Sustainable, ethical fashion
The young designers behind these labels are keenly aware of the move towards sustainability and ethical fashion, a drive that Mohair South Africa has also embraced with the introduction of the Responsible Mohair Standard (RMS).
As Pringle-Kölsch notes, the use of sustainable natural fibres such as mohair fits into the global trend of moving back to nature, leaving a lower carbon footprint and designing garments that are part of a wider, slow, sustainable fashion environment.
“It all comes together in those positive elements,” she said, adding that designers such as Magugu, ERRE and Mdingi exemplified this.
“They have a good, and true, point of view, which ties in with honesty, sustainability and the Ethical Fashion Initiative (EFI).”
Mdingi, for one, was hand-picked to participate in the EFI’s Accelerator 2020 programme, which focuses on getting designers from around the world investment ready.
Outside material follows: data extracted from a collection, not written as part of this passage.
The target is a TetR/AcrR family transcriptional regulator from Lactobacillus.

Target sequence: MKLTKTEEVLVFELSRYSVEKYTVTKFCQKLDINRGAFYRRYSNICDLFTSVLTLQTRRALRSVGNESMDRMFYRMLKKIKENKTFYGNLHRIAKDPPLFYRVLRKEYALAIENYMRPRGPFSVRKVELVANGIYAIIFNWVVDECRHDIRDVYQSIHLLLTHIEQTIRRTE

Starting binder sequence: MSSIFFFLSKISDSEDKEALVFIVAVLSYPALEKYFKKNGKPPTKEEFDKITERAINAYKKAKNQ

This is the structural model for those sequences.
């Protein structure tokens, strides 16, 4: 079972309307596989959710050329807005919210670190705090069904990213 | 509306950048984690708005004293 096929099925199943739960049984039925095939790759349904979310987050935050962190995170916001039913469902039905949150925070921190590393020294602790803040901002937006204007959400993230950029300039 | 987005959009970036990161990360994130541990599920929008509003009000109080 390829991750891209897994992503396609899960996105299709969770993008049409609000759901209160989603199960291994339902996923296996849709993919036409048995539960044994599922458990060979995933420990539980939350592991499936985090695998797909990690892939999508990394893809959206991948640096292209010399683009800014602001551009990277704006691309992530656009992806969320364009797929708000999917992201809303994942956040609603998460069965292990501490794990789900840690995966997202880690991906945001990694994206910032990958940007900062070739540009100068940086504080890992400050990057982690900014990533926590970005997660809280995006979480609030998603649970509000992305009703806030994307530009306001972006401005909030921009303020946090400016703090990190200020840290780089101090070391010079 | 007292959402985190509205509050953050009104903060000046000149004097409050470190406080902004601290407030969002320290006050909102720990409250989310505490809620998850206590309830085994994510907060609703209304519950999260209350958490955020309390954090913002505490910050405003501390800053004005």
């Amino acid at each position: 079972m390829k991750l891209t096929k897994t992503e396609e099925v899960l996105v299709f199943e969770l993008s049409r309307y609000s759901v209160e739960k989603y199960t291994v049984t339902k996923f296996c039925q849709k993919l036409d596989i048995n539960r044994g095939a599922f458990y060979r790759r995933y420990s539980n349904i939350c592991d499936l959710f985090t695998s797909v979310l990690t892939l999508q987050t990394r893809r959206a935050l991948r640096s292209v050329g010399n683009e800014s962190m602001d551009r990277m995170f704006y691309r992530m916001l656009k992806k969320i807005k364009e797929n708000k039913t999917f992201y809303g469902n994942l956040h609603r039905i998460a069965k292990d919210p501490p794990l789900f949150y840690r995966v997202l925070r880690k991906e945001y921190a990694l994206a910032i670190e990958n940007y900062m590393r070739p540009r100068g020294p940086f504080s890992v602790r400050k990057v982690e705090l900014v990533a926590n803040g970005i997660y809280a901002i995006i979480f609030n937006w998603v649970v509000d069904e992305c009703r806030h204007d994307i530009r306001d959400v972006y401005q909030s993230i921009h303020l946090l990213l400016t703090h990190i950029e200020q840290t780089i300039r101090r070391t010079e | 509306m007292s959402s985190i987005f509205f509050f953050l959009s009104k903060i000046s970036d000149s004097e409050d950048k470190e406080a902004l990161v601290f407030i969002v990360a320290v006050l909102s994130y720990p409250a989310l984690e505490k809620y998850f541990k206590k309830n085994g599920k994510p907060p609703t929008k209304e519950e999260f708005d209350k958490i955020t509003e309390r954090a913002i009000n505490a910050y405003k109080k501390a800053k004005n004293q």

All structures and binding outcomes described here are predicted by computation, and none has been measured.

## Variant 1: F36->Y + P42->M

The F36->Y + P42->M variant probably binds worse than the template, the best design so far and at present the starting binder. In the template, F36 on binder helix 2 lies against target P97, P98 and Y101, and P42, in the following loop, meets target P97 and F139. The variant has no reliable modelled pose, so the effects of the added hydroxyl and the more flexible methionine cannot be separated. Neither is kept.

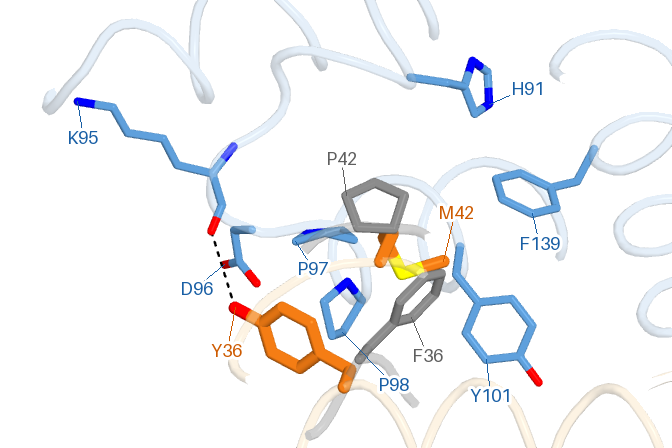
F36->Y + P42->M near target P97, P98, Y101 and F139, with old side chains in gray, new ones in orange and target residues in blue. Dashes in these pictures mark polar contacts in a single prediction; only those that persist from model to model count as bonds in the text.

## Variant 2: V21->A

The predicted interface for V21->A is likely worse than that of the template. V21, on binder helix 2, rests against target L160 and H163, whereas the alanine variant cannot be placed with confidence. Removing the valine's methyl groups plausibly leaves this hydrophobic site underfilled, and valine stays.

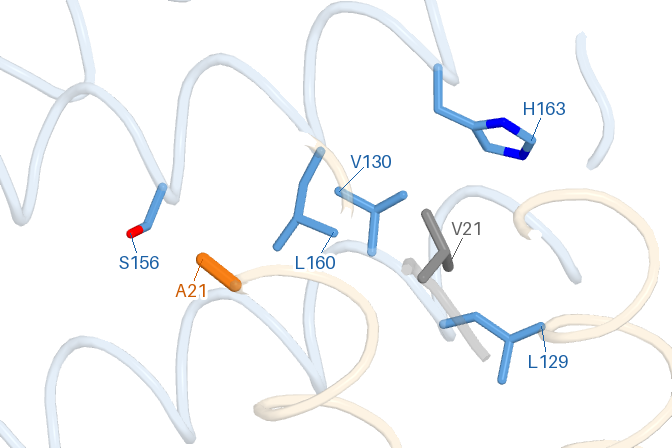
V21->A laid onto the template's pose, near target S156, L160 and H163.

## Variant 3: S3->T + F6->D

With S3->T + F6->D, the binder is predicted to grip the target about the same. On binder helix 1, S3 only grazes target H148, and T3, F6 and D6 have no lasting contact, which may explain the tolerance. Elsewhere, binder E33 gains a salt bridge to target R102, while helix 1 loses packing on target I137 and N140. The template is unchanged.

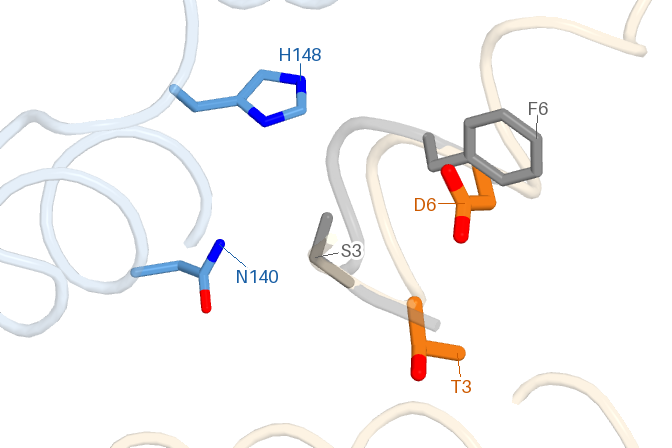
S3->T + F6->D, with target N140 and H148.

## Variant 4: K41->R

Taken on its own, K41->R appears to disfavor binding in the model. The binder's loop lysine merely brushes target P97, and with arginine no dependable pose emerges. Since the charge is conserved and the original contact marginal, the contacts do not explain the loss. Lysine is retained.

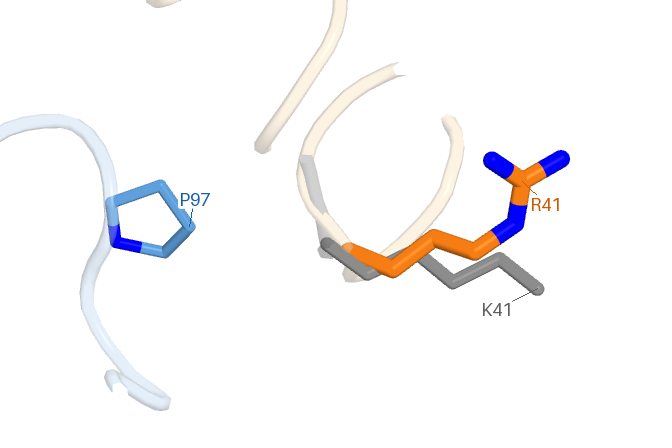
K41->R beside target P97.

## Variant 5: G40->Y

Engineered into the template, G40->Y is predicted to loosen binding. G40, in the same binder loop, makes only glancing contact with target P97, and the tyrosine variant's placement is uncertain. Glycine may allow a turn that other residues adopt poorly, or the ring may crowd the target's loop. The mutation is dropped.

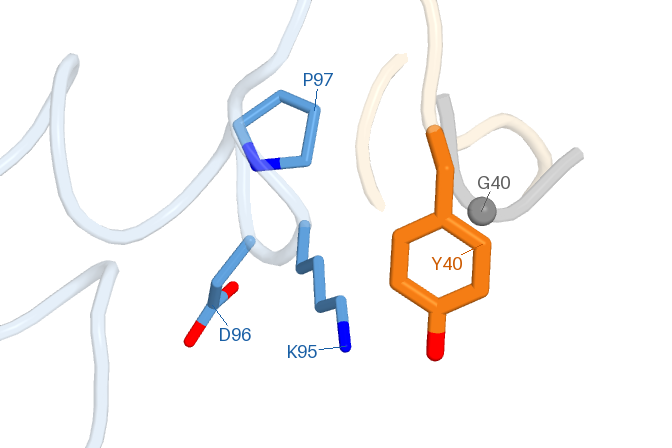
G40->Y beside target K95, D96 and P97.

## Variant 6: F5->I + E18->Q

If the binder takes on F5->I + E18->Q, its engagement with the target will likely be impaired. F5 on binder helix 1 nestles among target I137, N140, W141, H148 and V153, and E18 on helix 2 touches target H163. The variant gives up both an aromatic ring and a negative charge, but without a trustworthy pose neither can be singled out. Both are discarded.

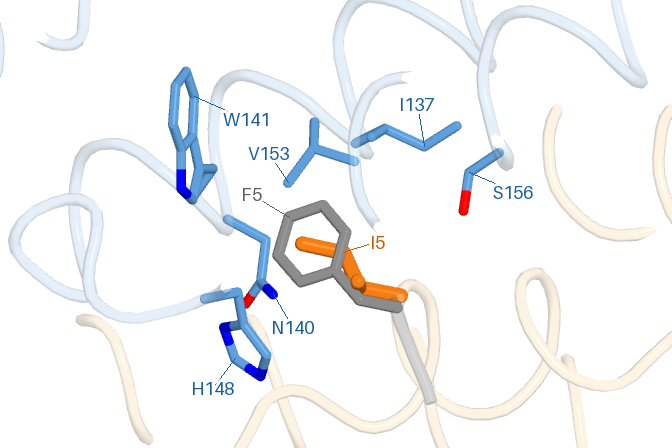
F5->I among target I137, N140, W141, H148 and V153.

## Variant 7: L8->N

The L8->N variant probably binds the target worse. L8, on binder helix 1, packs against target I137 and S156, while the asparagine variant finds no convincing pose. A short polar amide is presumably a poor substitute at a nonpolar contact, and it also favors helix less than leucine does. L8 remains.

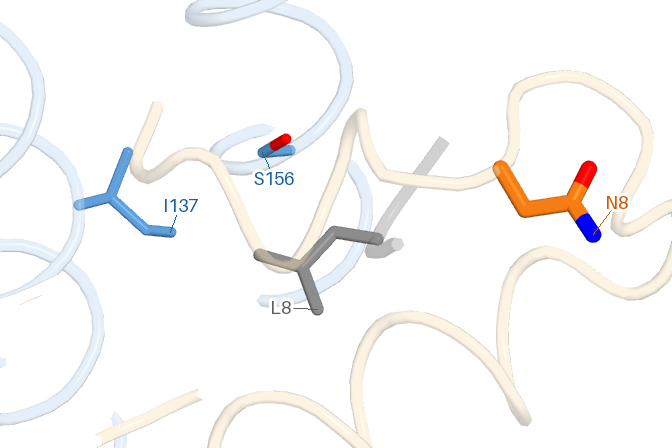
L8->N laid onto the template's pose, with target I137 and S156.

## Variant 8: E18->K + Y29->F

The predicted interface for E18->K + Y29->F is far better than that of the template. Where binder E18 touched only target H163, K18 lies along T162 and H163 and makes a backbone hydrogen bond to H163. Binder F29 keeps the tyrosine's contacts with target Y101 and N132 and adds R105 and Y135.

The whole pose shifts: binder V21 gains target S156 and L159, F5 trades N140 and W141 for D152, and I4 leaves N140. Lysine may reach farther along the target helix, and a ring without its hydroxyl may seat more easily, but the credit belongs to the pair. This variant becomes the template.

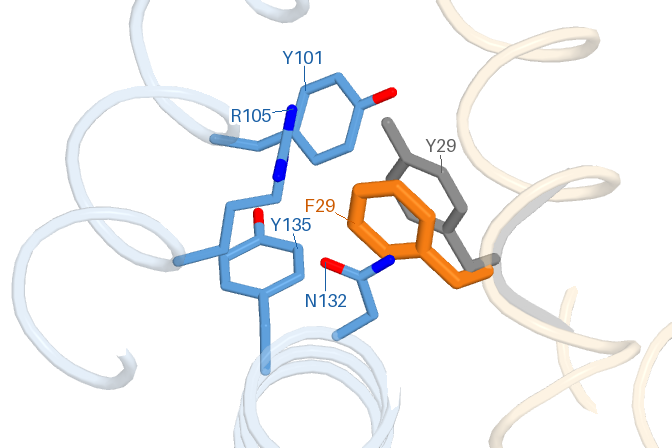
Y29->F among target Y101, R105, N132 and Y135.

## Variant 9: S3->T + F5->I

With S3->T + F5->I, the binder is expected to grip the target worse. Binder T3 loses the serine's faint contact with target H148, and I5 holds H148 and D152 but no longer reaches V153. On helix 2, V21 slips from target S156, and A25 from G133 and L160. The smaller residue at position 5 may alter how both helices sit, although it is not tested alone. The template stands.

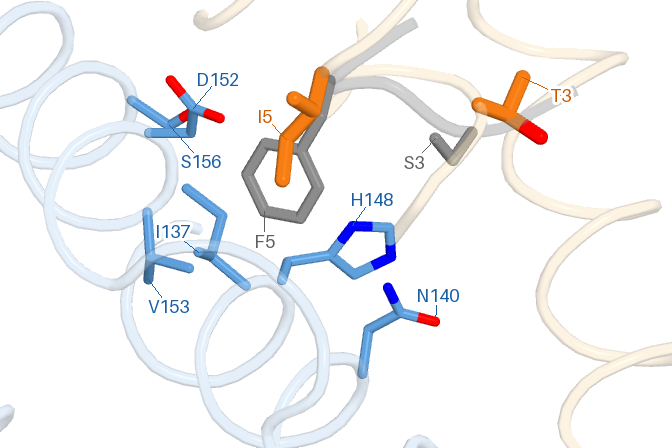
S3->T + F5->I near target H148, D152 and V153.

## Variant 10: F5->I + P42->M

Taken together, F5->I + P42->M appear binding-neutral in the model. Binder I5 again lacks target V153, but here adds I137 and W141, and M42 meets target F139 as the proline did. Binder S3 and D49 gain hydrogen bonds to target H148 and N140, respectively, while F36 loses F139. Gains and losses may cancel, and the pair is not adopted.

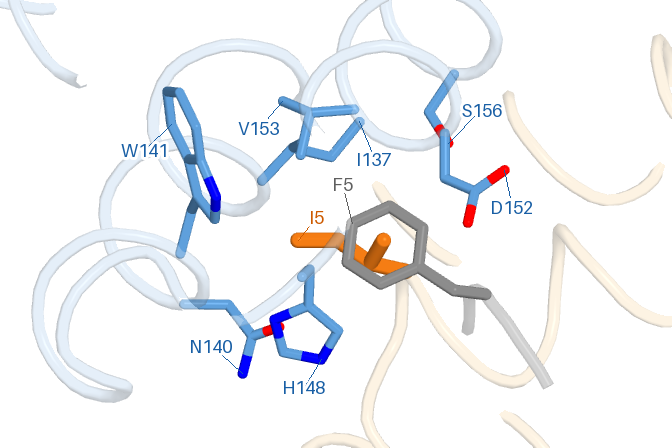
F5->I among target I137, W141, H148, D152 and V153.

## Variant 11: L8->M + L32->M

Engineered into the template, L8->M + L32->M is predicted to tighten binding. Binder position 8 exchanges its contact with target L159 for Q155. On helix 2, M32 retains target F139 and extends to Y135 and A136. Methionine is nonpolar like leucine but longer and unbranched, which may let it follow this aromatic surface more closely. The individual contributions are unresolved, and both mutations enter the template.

“Mohair is one of those fibres you can use in any season as it regulates according to the outside temperature and also the temperature of your body. That is something quite special and unique about this particular fibre,” he said.
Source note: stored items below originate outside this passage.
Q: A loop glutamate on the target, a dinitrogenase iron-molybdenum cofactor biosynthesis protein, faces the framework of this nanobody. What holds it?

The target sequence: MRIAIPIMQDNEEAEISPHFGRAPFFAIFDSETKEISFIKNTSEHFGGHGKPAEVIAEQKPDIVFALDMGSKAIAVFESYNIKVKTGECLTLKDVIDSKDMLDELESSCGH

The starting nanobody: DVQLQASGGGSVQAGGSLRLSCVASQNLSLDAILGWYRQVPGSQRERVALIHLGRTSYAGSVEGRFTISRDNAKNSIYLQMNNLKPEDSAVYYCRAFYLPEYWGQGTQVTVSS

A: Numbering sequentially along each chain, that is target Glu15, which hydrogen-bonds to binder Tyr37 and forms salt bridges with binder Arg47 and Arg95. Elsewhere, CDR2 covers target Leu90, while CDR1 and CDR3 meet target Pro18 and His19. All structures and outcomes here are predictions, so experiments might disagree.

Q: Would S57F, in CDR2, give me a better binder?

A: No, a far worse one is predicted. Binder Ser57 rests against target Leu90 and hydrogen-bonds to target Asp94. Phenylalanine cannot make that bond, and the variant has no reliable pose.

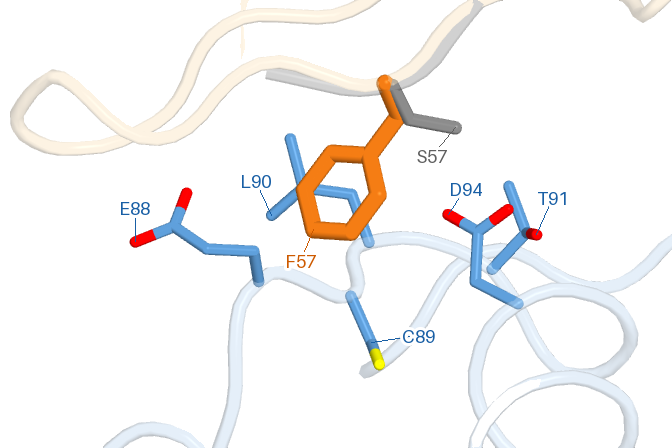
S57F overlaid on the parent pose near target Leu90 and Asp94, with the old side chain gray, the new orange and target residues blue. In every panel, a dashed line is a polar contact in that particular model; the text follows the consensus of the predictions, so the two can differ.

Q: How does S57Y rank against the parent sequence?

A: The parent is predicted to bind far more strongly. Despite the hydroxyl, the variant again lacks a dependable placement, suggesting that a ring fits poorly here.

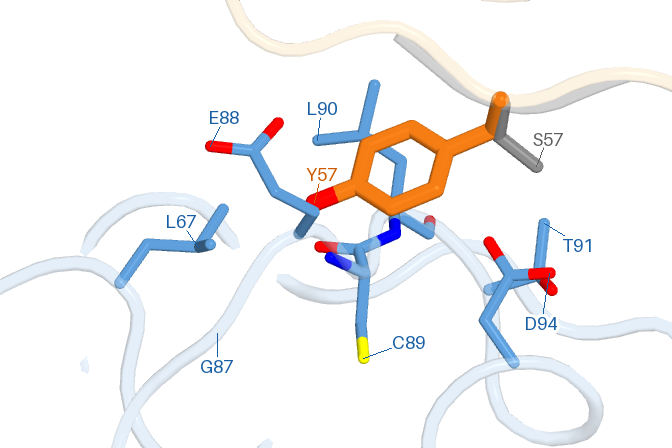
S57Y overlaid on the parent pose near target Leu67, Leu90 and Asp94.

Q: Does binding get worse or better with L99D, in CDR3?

The luxurious comfort of mohair
Jaume and Louw believe South African designers need to be exposed more to the fibre, so that they can use it more.
“We wish the consumer knew how luxurious and comfortable it is to wear. Quite often, when customers use the word mohair the first thing that comes to mind is the scratchy old blankets, which is what mohair was many years ago.
“Now the fibres are so soft and comfortable to wear, and they have amazing properties like breathability and moisture wicking that people don’t know about. It’s something that you can’t really explain to them – they need to experience it.”
Mdingi launched his label in 2015 after graduating from the Cape Peninsula University of Technology and creates minimal yet luxurious looks that are distinct, powerful and refined.
His imbues his garments with cross-cultural references, using labour-intensive techniques such as felting and hand knitting as well as industrial knitting.
“Our label is predominantly known for knitwear and season after season we constantly see how we can refine this,” Mdingi said. His atelier also works with Adele’s Mohair in the Eastern Cape and Cape Town-based dye house and design studio Cowgirlblues.
‘Something for the forever’
“Season after season we’re constantly looking at the essentials and refining each style, creating a timeless sensibility. Our intention is to simply create a body of work that has a sense of soulfulness to it, work of substance that is solid – something for the forever.”
Mdingi, therefore, uses mohair, and the collaborations with artisanal artists and creatives who work with its yarn, as a “bridge” between the heritage of the past and the desire for timeless fashion today.
“Mohair is part of our South African heritage and we come from a background where there’s 200 years of mohair farming.
“I don’t think people realise how much mohair we have in our country or that there are abundant opportunities for South African designers, not just through apparel but through furniture and interiors as well to use mohair.
“Having these raw materials within your country makes the end product more honest, stronger and just a lot more connected to where you come from.”
From the mohair farms of the Eastern Cape, to the catwalks of Paris, designers are sharing – and growing – the story of this lustrous diamond fibre.